Именно эта вызывающая эротика и оскорбляла чувства Елены. Старые комедиантские семьи некогда очень заботились о том, чтобы власти не путали их со всяким сбродом, тоже кочевавшим по дорогам и наводившим страх на местных жителей. Принципалы трупп, состоявших преимущественно из членов одной семьи, возили с собой специальную книгу, где бургомистр или приматор города письменно подтверждал, что приезжие вели себя пристойно, мужчины не учиняли скандалов, а женщины не распутничали. Еще дед Умберто обладал подобным свидетельством чести и высокой нравственности. На протяжении многих десятилетий оно защищало семьи от посягательств мирских блюстителей порядка, заложив среди циркового люда традиции благонравия. Елена, родившаяся в условиях скитальческой жизни, была в этих вопросах ортодоксальнейшей провинциалкой.
Она с отвращением думала о том, что ее муж, ее Вашку сам потворствует вызывающей фривольности. Когда она наблюдала во время репетиций, как старательно подбирает он задники и драпировку, давая то интимное, то ослепительно яркое освещение, ей становилось стыдно. Жизнь на сцене не может обойтись без известной товарищеской близости между мужчиной и женщиной. Елена привыкла к ней и считала ее естественной.

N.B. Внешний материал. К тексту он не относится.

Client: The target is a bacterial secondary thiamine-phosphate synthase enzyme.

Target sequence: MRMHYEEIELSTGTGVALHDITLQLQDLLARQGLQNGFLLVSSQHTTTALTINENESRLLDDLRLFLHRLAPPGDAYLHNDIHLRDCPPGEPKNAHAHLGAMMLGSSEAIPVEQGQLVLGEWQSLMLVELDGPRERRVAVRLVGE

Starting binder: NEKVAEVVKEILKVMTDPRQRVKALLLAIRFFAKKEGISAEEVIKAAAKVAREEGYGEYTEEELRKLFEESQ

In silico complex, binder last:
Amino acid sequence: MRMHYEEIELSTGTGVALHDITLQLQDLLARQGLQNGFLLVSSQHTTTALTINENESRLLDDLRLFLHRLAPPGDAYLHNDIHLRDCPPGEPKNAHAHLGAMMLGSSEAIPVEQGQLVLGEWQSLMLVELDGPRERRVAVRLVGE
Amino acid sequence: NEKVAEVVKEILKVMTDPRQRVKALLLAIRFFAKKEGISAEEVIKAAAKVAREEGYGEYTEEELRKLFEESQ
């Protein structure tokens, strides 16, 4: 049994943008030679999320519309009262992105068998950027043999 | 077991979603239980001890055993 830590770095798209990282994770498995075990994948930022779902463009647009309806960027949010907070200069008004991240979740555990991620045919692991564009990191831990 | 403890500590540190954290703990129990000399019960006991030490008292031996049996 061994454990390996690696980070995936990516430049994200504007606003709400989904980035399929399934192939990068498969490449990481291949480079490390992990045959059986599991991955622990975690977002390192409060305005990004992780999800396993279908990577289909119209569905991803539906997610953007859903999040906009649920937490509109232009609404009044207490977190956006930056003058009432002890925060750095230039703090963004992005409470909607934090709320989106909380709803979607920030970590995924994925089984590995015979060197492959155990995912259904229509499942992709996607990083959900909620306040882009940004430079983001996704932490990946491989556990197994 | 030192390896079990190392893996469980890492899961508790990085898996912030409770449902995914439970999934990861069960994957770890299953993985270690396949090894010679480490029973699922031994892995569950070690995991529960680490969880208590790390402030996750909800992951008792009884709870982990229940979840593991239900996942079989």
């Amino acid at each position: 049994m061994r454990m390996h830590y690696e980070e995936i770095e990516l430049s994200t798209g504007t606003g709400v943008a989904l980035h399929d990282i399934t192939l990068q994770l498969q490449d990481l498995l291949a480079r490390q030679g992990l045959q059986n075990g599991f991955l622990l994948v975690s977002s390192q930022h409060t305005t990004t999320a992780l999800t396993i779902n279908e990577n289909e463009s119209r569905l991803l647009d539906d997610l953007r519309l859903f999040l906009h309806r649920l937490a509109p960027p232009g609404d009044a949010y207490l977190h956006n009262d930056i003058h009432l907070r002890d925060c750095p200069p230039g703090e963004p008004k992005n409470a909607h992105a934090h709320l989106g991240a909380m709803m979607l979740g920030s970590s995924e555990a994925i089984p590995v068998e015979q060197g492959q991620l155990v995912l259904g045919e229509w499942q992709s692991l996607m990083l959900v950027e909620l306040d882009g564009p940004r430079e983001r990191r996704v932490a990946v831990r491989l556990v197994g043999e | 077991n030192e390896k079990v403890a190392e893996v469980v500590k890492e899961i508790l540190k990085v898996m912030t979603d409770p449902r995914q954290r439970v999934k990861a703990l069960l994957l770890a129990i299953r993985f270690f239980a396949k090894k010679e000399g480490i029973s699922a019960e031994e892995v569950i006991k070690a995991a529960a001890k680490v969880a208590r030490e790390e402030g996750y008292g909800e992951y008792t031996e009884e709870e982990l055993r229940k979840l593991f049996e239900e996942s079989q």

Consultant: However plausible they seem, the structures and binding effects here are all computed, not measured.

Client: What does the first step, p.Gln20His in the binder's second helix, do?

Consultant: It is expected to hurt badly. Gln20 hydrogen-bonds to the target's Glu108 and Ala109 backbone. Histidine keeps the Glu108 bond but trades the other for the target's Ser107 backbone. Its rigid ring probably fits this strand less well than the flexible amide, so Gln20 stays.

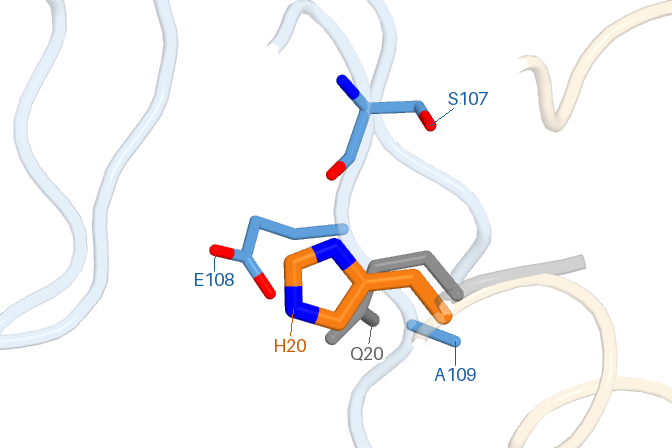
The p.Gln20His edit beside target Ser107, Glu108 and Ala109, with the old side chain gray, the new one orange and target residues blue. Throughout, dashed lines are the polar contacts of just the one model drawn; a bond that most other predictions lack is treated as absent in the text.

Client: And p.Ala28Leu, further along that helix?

Но когда она видела, как эти накрашенные и надушенные девки вертятся возле Вашека, берут его под руку, обнимают за шею и даже целуют, сердце ее сжималось от гнева и ревности.
Вначале репетиции доставляли ей величайшее наслаждение, гораздо большее, нежели сама премьера. Но вскоре она перестала бывать в театре. Эти девки выжили ее. Елена оставалась дома, в тоскливой квартире, окна которой застилал дым локомотивов и которая светлела для нее, только когда из гимназии прибегал Петер и засыпал мать вопросами, рассказывая о своих мальчишеских приключениях.
Карас сознавал всю опасность ее отшельничества. Сам он жил работой и знал, что Елена также привыкла к постоянному труду. На его вопросы о том, не скучает ли она, Елена отвечала: «Некогда скучать», и всякий раз ссылалась на домашние хлопоты. Но Вашек был уверен, что этого ей мало; разве может не тяготить отказ от всего, что любишь?